See, the tip of Bella's tail is all scabbed over. But she wags it SO HARD (if you've met Bella, you have known the stinging lash of her tail) that she inevitably smashes it into walls, corners, door frames, stair railings...basically any hard surface you can imagine. And when that happens, the scab gets broken open and Bella's wound starts bleeding. If it were anywhere else on her body, that would be fine. But it's on the hardest-wagging tail in the Western Hemisphere--when she really gets going, the tip is moving so fast that it's covered by the Heisenberg Uncertainty Principle. You can't say where the tail is located at any given moment in time--you just have to predict based on statistical probability.

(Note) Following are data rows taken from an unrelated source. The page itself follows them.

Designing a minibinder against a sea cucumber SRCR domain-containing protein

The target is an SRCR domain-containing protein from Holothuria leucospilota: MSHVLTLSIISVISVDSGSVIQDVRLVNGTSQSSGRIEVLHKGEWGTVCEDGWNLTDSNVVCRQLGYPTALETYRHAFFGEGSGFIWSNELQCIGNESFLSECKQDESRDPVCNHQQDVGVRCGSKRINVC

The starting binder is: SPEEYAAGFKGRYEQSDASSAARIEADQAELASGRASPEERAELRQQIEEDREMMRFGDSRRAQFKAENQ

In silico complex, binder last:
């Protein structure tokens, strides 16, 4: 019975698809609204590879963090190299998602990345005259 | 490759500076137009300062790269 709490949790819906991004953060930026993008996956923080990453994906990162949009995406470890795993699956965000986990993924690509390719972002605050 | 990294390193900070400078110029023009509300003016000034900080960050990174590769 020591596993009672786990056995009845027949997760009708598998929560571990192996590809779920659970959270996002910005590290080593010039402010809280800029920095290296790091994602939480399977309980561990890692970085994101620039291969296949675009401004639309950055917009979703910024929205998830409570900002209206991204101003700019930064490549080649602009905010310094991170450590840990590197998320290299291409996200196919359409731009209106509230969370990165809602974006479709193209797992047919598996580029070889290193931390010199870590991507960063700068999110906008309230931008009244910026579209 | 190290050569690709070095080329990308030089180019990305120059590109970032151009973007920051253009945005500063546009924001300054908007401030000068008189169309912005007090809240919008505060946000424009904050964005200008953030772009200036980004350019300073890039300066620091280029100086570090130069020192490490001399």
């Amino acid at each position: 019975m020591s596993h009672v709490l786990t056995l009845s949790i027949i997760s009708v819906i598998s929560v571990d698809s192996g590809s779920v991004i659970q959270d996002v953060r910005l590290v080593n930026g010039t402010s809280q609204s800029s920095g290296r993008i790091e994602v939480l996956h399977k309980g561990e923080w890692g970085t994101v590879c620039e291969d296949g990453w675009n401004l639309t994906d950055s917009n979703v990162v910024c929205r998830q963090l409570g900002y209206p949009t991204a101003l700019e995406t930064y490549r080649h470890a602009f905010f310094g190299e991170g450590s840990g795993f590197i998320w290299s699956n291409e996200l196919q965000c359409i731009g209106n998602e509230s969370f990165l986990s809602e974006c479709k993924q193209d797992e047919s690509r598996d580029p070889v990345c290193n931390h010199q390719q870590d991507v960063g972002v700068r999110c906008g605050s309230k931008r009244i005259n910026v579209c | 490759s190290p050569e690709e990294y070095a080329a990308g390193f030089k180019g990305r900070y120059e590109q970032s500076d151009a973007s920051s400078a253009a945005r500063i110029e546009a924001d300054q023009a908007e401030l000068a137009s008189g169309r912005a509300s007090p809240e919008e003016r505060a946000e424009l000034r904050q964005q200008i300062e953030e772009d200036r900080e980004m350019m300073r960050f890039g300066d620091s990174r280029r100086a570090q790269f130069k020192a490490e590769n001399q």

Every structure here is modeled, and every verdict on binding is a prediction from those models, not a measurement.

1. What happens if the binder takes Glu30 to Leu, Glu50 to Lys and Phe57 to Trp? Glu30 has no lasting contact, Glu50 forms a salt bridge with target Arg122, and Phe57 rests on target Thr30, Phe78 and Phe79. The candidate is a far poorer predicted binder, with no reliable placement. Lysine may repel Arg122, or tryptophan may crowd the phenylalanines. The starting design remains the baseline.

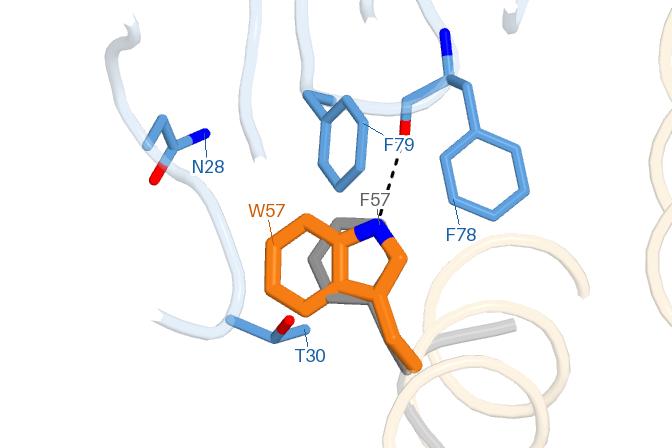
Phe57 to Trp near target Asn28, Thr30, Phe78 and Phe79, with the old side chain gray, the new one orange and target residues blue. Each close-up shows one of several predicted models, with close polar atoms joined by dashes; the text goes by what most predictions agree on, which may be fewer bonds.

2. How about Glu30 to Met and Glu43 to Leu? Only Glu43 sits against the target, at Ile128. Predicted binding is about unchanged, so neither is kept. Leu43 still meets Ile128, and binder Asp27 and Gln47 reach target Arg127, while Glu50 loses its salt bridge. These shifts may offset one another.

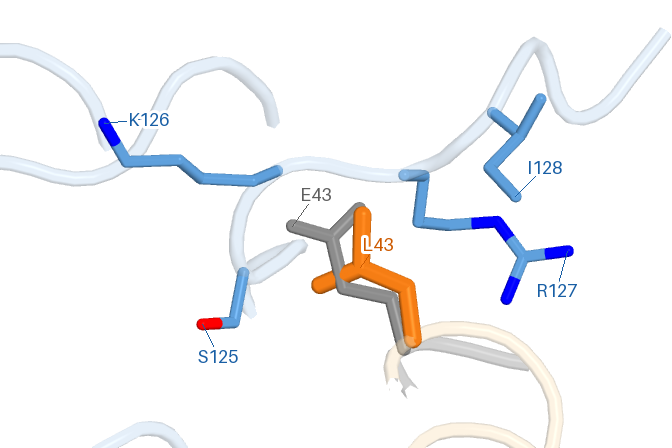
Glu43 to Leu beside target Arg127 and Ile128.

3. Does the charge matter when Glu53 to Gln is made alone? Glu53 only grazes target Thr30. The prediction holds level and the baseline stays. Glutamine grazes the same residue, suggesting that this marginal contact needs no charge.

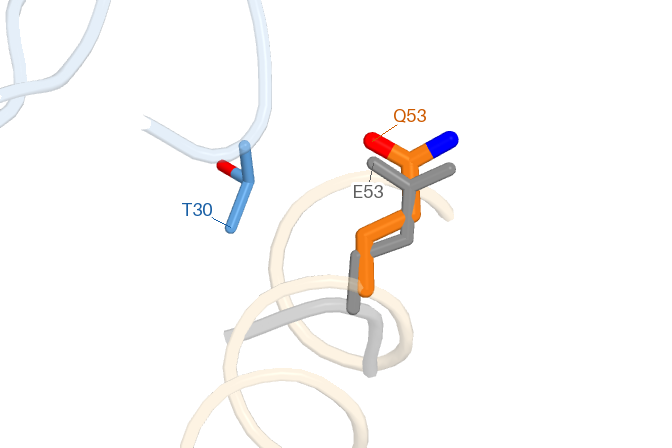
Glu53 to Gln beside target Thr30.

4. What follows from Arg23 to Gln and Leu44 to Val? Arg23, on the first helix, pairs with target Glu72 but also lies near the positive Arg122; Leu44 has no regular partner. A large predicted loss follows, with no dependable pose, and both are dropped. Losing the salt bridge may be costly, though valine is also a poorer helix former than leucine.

So what happens when an oozing, bleeding wound is placed at the end of a puppy's tail and accelerated to relativistic speeds? Decoration happens--all over the furniture, all over the walls, all over EVERYTHING. If Bella is not restrained and put in her crate within seconds after re-opening her wound, she will Jackson Pollack the pristine white walls of The Humboldt with dog blood. It's a nightmare. And it's not like she's really gushing blood; like any broken scab, it just oozes slowly. But even the tiniest 0.05 nanoliter droplet of dog blood, when accelerated to 30% of light speed, leaves a hell of a mark. And because it's getting re-opened twice a day, the wound heals very slowly. Because it's at the end of a long, furry tail, I can't even affix a bandage to it. Any tail-wagging just sends the tube of gauze and medical tape flying. This is a bizarre injury that was put together by God himself to test me. Like Job, only without real problems.

I'll leave you with this Youtube video of Imogen Heap's "Hide and Seek." It's not a new song, and it's been sampled in some tragically bad hip-hop, but it demonstrates the proper use of Autotune. Turns out the trick is to be a genuinely creative person. Thanks always for reading.